▶ [Records shown]:
• • •

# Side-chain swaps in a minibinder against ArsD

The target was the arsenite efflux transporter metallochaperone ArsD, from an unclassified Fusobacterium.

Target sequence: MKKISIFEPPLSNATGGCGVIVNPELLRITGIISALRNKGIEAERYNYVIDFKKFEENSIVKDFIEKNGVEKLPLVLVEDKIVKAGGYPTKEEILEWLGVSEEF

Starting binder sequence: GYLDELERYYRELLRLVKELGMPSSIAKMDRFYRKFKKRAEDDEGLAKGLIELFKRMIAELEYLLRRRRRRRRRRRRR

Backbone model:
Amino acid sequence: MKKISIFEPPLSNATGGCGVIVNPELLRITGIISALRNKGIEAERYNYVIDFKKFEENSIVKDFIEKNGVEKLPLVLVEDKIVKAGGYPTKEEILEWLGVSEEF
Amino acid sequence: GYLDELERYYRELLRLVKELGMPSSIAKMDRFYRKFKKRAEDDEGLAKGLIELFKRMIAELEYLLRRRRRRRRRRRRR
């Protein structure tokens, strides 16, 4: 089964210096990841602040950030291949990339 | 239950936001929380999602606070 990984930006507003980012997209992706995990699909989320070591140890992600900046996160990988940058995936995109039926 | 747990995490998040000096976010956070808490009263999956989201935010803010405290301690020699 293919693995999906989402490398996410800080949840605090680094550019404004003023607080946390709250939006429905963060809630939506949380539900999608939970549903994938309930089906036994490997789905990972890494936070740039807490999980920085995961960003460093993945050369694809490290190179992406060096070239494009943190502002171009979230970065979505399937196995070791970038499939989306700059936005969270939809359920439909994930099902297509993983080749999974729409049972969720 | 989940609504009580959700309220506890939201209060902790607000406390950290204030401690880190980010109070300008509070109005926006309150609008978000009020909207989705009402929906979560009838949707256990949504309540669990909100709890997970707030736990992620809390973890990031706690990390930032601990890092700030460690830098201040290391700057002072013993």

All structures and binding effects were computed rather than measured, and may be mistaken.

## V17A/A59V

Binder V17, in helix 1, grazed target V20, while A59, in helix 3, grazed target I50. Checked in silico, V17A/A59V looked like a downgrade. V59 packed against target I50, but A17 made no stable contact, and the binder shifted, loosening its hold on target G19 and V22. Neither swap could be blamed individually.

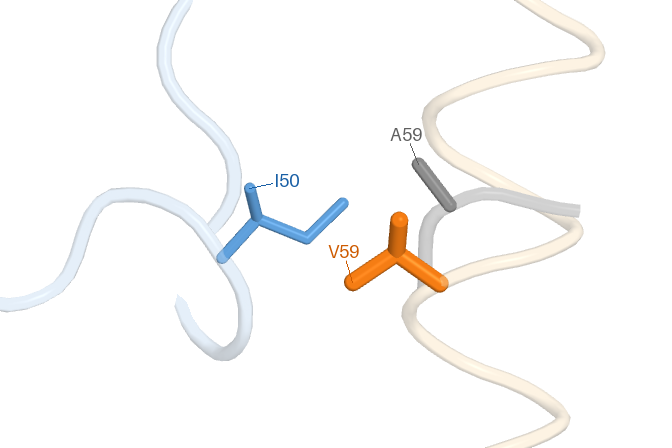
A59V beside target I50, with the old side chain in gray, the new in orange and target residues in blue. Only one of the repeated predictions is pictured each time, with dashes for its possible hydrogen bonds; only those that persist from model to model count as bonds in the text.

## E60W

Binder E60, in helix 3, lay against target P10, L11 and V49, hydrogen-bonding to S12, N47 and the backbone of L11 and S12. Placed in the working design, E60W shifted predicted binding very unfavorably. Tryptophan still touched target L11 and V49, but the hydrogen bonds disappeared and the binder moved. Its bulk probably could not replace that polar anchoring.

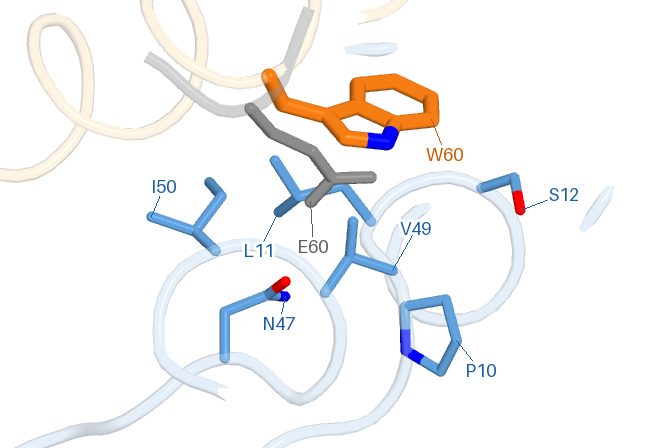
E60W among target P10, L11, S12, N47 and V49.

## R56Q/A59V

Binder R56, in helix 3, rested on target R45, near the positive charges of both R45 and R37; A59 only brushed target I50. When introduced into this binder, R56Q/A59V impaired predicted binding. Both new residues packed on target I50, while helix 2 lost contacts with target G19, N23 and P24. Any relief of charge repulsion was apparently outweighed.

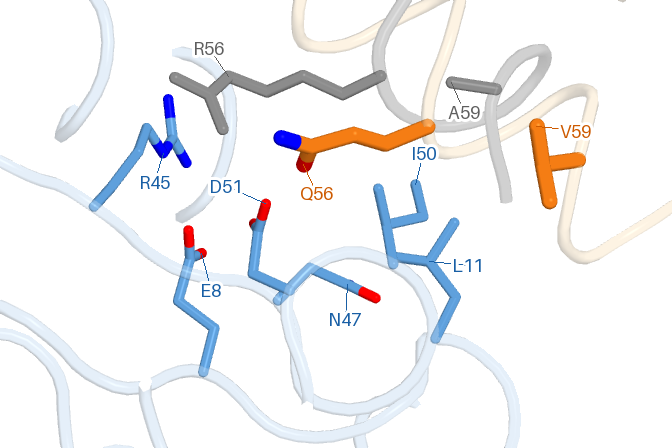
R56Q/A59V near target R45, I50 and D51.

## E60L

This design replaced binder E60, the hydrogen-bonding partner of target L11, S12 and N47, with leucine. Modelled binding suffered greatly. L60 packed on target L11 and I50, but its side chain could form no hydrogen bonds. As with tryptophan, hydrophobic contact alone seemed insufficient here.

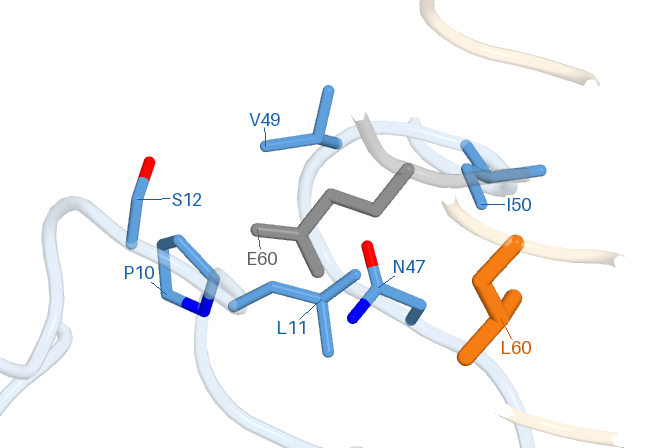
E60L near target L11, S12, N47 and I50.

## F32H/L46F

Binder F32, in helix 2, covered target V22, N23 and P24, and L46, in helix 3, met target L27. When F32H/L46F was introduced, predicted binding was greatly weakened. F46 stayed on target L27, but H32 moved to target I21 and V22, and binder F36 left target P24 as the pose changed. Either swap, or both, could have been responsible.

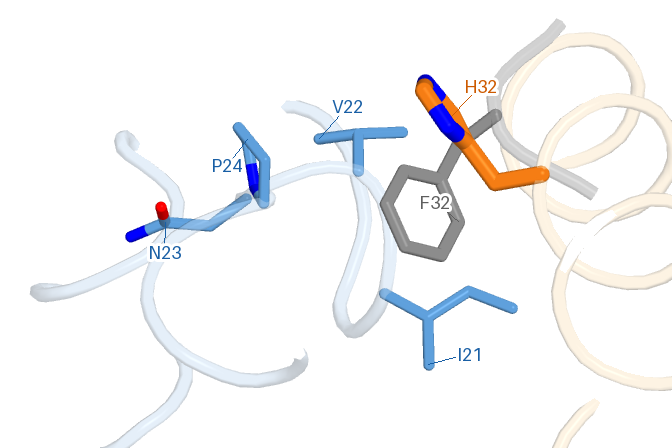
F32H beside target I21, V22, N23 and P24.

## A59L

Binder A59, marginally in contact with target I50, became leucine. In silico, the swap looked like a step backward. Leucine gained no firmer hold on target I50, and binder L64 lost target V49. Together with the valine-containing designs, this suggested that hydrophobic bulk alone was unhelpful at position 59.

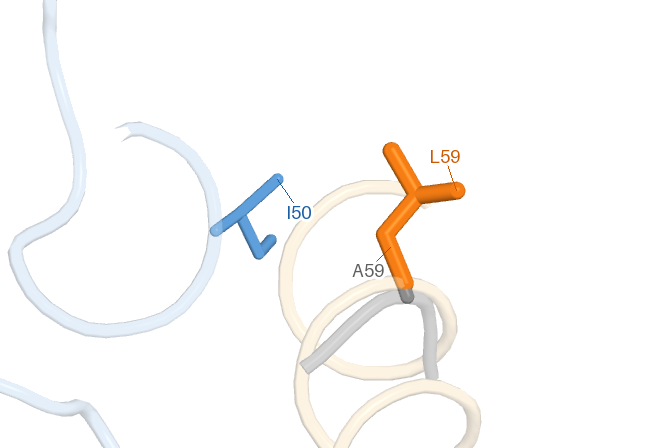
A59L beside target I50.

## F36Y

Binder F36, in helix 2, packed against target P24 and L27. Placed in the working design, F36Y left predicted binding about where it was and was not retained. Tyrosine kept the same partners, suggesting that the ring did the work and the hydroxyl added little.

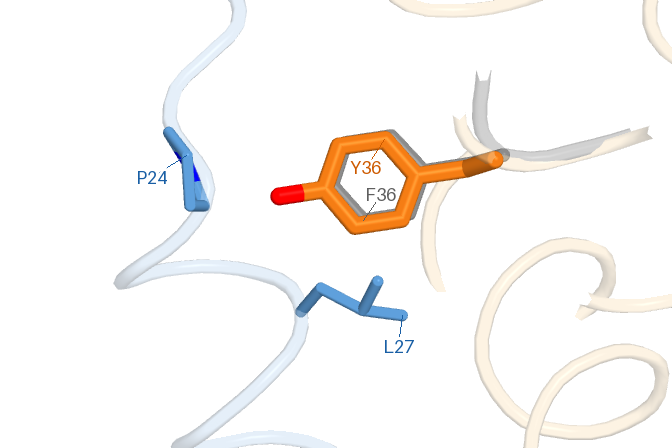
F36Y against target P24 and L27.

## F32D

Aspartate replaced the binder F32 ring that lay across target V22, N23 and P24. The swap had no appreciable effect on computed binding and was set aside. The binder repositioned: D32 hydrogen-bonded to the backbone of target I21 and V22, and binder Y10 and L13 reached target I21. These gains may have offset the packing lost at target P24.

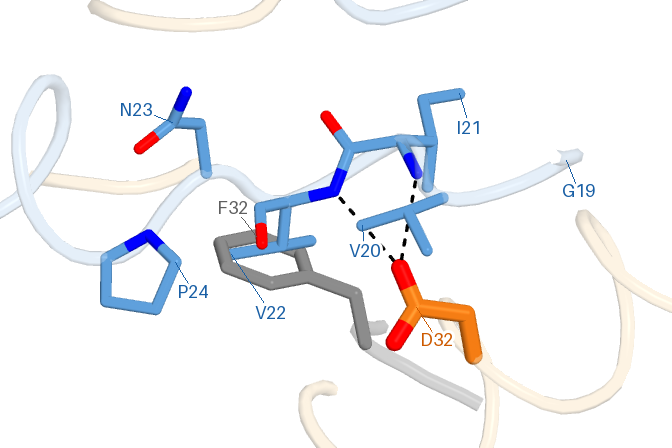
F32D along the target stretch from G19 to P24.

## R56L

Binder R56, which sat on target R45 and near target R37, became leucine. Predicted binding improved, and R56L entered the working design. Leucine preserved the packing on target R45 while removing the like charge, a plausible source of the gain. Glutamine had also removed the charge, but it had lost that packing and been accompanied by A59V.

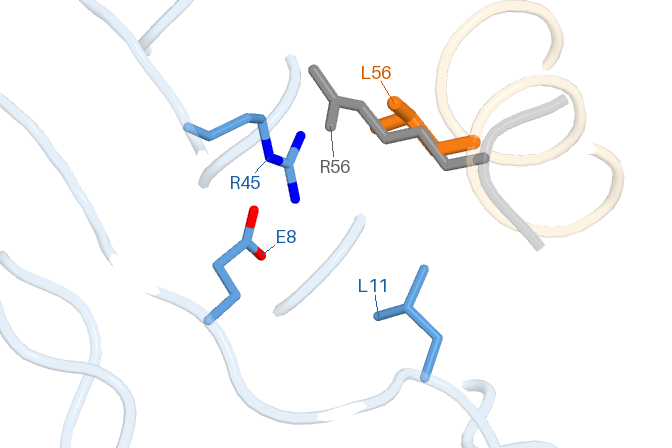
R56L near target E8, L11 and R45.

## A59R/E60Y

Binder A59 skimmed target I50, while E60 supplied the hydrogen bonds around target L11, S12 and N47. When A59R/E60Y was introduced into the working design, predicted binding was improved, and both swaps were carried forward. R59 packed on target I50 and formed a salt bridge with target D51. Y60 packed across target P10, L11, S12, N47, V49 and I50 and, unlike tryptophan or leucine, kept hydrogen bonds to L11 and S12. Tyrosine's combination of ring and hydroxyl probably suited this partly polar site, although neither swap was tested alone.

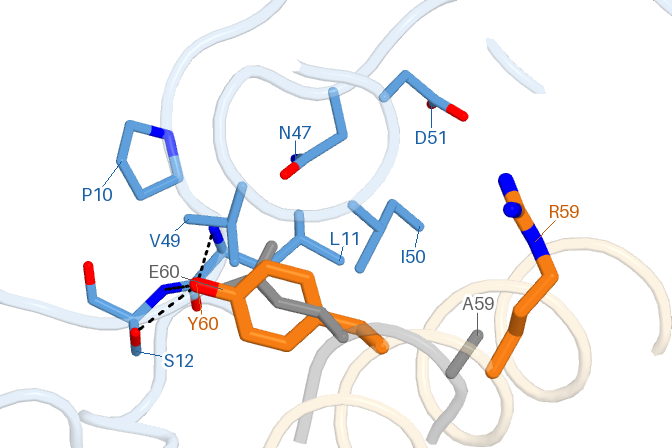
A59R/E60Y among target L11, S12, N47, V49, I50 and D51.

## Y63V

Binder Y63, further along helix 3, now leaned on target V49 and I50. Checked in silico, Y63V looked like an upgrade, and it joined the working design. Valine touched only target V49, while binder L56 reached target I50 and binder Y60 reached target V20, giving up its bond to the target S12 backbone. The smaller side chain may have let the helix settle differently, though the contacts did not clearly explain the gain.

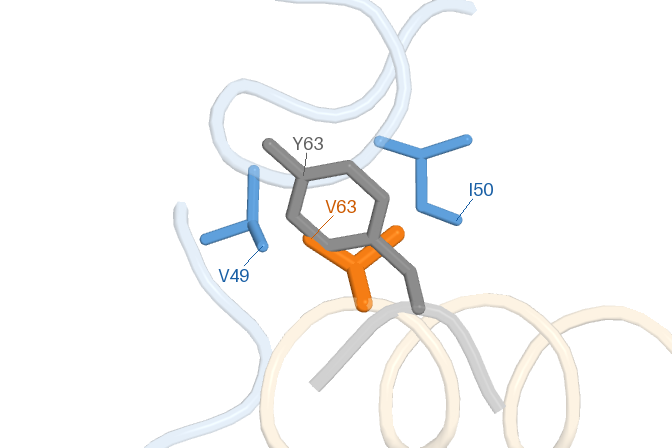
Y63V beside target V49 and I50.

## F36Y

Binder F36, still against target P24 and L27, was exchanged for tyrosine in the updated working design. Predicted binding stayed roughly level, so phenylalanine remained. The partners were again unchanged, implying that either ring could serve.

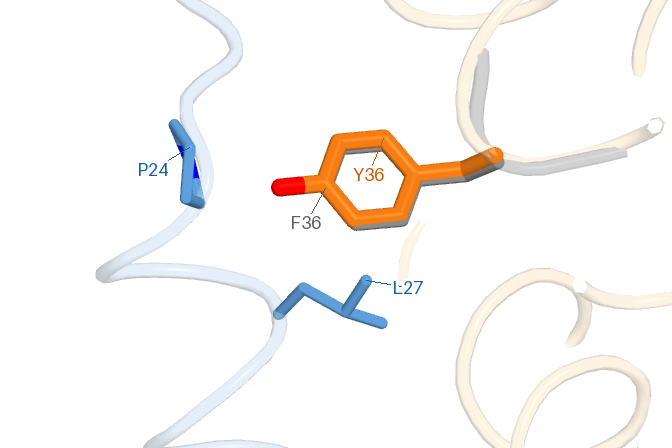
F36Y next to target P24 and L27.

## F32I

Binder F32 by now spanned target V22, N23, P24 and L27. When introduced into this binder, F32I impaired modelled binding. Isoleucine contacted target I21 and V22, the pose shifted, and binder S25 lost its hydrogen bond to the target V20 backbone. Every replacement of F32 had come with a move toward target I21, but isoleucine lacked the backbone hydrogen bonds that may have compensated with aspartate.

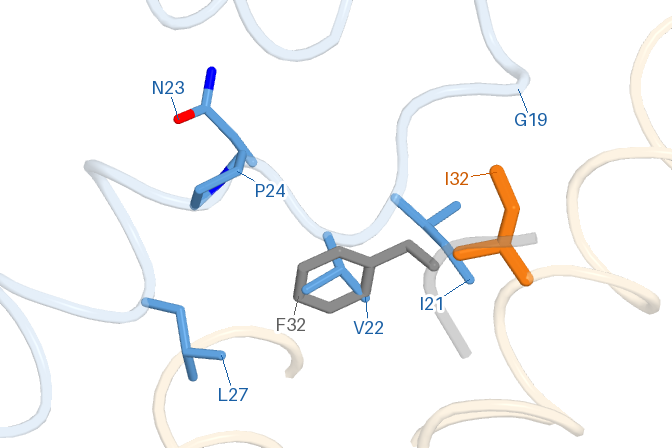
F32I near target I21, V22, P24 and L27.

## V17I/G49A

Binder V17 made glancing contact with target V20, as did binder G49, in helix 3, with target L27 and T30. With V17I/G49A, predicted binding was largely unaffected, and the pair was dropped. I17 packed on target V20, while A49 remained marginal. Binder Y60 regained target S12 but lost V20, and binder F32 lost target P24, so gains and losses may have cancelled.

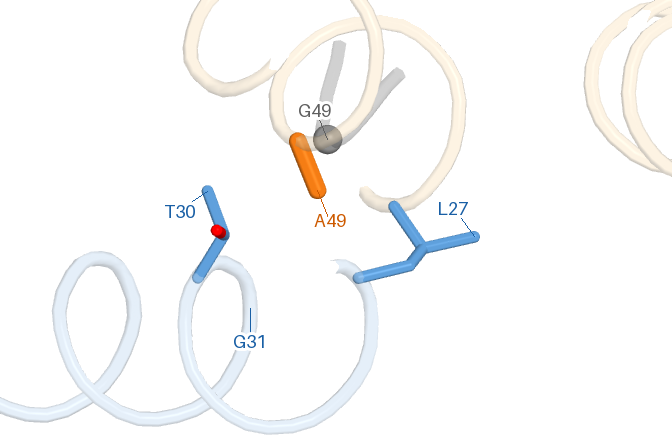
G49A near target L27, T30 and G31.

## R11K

• • •

▶ [Assignment]: Return every line from the material that contains the word "introduced".

▶ [Exercise solution]:
Binder R56, in helix 3, rested on target R45, near the positive charges of both R45 and R37; A59 only brushed target I50. When introduced into this binder, R56Q/A59V impaired predicted binding. Both new residues packed on target I50, while helix 2 lost contacts with target G19, N23 and P24. Any relief of charge repulsion was apparently outweighed.
Binder F32, in helix 2, covered target V22, N23 and P24, and L46, in helix 3, met target L27. When F32H/L46F was introduced, predicted binding was greatly weakened. F46 stayed on target L27, but H32 moved to target I21 and V22, and binder F36 left target P24 as the pose changed. Either swap, or both, could have been responsible.
Binder A59 skimmed target I50, while E60 supplied the hydrogen bonds around target L11, S12 and N47. When A59R/E60Y was introduced into the working design, predicted binding was improved, and both swaps were carried forward. R59 packed on target I50 and formed a salt bridge with target D51. Y60 packed across target P10, L11, S12, N47, V49 and I50 and, unlike tryptophan or leucine, kept hydrogen bonds to L11 and S12. Tyrosine's combination of ring and hydroxyl probably suited this partly polar site, although neither swap was tested alone.
Binder F32 by now spanned target V22, N23, P24 and L27. When introduced into this binder, F32I impaired modelled binding. Isoleucine contacted target I21 and V22, the pose shifted, and binder S25 lost its hydrogen bond to the target V20 backbone. Every replacement of F32 had come with a move toward target I21, but isoleucine lacked the backbone hydrogen bonds that may have compensated with aspartate.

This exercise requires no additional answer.